TASK ▸ Where does the word "predictions" show up in the records? Copy every line that holds it.

═══ RECORDS TO USE ═══

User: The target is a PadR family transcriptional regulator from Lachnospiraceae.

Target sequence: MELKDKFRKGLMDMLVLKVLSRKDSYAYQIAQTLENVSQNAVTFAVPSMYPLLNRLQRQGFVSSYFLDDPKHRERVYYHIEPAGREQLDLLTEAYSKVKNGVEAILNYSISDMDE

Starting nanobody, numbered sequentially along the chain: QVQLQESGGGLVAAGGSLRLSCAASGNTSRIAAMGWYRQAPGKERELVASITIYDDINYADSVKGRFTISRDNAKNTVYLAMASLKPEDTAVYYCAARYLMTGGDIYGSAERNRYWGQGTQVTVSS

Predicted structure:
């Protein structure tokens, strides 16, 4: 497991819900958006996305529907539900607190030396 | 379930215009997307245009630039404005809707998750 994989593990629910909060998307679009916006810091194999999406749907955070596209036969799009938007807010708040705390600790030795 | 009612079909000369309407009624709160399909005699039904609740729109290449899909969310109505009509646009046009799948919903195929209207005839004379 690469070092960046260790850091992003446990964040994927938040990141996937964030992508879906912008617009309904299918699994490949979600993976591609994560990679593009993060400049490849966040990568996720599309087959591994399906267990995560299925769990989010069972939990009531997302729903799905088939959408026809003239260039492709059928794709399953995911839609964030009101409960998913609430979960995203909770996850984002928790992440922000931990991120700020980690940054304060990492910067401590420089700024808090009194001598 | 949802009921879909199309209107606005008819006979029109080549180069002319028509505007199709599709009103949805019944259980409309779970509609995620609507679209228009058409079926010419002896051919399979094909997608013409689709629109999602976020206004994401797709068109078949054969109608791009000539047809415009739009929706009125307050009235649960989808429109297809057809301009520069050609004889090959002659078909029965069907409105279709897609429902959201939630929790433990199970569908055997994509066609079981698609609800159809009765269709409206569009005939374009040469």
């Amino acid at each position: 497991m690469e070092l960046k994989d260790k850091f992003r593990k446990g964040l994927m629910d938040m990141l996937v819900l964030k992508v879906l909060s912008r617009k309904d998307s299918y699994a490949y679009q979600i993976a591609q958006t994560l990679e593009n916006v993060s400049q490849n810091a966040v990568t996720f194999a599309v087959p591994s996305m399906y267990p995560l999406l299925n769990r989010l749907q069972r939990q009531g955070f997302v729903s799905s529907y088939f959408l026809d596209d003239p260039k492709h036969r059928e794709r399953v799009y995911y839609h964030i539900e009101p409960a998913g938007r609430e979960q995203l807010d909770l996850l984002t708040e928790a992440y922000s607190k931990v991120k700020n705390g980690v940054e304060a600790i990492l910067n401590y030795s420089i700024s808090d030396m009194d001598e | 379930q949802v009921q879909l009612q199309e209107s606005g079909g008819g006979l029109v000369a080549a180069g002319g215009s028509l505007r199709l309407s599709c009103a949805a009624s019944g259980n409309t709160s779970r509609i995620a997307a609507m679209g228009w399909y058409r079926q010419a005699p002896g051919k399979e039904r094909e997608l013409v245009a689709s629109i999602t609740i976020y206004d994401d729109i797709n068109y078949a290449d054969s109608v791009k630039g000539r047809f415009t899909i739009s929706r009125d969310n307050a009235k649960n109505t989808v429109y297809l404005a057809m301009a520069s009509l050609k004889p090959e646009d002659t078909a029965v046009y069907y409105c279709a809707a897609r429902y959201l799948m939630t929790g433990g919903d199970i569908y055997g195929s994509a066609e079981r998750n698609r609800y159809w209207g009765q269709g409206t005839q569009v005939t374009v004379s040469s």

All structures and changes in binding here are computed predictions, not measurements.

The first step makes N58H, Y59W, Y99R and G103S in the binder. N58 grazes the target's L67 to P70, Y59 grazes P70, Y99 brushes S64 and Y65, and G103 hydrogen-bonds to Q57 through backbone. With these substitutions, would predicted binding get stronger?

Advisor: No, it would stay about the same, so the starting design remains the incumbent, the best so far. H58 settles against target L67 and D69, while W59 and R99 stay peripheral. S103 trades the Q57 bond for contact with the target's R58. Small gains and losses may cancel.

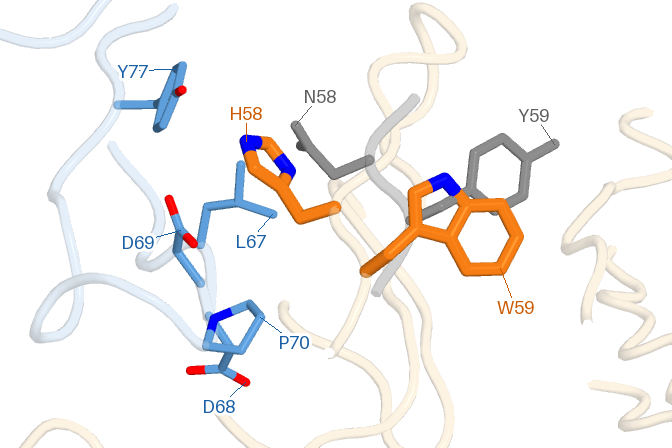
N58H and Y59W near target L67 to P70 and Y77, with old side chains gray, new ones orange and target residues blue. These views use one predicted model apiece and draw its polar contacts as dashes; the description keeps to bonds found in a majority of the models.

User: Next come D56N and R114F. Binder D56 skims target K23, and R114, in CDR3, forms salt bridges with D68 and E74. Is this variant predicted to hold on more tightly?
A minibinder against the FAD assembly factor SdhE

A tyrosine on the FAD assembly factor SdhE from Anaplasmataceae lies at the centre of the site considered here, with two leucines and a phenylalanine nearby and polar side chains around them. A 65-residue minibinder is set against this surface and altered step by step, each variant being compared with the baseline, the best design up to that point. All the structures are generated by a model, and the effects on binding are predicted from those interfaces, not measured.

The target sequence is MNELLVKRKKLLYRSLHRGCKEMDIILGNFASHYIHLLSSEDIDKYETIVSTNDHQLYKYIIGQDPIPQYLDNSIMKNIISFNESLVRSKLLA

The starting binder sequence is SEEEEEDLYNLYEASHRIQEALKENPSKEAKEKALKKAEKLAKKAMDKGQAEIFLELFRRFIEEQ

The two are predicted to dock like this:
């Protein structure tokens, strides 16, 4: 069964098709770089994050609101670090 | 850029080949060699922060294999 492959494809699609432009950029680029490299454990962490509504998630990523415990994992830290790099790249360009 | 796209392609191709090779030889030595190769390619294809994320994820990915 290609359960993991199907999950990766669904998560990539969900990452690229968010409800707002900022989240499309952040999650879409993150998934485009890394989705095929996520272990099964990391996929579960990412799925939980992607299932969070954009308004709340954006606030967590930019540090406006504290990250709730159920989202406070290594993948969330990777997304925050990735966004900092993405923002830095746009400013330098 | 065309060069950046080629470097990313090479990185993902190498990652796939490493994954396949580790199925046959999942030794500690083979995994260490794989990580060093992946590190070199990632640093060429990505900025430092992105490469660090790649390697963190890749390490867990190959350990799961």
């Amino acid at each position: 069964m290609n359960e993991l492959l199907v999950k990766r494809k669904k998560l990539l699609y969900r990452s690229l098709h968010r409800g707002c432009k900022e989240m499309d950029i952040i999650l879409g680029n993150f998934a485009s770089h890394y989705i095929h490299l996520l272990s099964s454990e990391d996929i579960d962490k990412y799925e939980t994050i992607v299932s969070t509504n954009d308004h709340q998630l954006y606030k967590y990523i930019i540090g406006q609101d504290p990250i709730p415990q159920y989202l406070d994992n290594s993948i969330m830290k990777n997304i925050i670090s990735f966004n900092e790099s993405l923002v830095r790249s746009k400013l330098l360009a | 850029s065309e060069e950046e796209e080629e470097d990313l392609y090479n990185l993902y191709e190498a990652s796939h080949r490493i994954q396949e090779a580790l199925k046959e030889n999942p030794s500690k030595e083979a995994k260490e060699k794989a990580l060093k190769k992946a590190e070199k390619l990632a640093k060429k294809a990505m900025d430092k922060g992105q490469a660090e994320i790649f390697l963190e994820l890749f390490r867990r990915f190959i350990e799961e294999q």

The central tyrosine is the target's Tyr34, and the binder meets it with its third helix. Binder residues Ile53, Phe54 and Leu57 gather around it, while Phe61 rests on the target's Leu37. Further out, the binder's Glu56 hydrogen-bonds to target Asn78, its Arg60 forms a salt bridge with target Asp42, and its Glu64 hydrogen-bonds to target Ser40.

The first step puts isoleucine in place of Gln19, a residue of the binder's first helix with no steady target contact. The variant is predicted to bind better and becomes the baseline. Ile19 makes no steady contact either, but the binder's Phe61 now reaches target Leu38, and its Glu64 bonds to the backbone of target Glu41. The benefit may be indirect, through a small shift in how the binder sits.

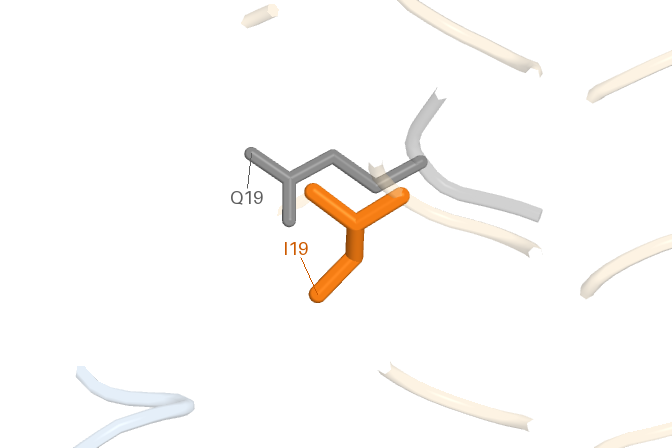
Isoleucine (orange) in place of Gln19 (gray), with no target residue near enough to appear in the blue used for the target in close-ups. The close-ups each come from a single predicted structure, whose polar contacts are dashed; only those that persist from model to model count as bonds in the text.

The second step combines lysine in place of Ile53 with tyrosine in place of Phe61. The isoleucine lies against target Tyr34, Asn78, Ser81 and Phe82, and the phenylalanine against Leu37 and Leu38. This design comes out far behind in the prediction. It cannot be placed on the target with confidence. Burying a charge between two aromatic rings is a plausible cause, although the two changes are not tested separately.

═══
═══ RECORDS TO USE ═══

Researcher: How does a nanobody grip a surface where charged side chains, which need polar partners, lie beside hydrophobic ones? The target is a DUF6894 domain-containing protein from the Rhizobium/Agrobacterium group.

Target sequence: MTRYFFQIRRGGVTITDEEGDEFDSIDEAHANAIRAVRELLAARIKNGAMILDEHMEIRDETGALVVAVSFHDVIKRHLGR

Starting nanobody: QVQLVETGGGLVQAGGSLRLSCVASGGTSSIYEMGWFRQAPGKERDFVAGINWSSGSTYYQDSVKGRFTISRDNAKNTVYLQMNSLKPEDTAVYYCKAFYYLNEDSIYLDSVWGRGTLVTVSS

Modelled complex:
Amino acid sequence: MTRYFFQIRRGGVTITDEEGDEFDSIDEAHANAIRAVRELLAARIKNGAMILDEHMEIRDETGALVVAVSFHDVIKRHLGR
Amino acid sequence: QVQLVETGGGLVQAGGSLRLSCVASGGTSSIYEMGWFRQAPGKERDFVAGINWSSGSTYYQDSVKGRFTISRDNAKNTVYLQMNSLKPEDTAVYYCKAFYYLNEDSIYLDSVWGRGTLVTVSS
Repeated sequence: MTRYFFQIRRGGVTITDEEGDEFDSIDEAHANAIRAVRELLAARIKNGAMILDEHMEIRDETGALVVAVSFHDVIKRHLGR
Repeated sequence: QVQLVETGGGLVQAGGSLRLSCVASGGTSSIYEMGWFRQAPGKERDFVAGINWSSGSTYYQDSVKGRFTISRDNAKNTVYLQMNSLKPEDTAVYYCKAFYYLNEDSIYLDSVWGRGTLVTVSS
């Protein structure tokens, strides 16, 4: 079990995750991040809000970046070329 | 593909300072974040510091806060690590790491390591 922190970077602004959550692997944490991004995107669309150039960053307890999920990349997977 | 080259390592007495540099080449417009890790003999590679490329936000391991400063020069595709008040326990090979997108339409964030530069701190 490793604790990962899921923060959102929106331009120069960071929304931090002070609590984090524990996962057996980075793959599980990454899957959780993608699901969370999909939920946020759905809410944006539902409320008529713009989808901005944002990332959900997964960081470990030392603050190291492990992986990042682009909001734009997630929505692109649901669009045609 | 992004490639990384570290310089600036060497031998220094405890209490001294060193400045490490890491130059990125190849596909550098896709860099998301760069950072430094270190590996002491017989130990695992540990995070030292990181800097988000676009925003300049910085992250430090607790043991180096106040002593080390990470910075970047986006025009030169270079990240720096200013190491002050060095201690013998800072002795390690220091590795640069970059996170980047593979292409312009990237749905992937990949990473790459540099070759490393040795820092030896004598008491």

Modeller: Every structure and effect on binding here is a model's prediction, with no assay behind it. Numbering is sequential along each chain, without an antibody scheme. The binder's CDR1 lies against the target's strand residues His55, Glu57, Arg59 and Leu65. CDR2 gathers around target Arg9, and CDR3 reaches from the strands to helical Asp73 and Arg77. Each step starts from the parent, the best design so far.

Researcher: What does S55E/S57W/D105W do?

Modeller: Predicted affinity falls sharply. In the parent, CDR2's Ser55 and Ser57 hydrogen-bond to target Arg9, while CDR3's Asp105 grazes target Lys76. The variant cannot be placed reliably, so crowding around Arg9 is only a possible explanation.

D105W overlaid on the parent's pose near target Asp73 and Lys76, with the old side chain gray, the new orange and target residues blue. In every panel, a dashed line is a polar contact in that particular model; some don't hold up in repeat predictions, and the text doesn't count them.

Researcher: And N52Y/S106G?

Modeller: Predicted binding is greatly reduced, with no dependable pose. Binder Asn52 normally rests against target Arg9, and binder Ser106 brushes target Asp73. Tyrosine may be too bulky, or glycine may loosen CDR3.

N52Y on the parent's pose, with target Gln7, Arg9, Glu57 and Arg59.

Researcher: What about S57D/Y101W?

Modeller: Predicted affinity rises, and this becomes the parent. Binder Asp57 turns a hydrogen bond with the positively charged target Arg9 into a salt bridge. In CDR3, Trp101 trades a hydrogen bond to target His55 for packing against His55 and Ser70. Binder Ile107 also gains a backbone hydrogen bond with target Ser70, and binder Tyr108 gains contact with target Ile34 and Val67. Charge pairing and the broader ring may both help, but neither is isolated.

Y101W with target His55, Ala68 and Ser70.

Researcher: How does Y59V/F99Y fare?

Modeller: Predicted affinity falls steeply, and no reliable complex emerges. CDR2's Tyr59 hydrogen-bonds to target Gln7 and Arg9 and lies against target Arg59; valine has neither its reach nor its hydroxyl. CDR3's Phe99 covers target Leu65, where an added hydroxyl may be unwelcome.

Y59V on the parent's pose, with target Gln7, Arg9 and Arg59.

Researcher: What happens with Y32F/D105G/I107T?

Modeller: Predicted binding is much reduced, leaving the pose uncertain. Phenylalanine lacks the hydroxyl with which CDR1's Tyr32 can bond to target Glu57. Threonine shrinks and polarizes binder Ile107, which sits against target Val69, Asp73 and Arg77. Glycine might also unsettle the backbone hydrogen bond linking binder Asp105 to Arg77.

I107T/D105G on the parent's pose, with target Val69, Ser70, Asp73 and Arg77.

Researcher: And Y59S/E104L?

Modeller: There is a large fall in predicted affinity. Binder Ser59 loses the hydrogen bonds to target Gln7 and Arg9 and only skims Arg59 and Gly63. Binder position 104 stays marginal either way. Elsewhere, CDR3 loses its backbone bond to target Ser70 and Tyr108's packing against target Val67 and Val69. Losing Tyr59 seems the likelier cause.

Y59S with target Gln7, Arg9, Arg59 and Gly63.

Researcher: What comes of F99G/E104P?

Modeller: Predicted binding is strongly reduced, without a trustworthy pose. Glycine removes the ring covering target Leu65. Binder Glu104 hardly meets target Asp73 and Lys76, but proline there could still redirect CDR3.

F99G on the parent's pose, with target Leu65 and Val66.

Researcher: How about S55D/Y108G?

═══

ANSWER BOX ▸
All structures and changes in binding here are computed predictions, not measurements.
D105W overlaid on the parent's pose near target Asp73 and Lys76, with the old side chain gray, the new orange and target residues blue. In every panel, a dashed line is a polar contact in that particular model; some don't hold up in repeat predictions, and the text doesn't count them.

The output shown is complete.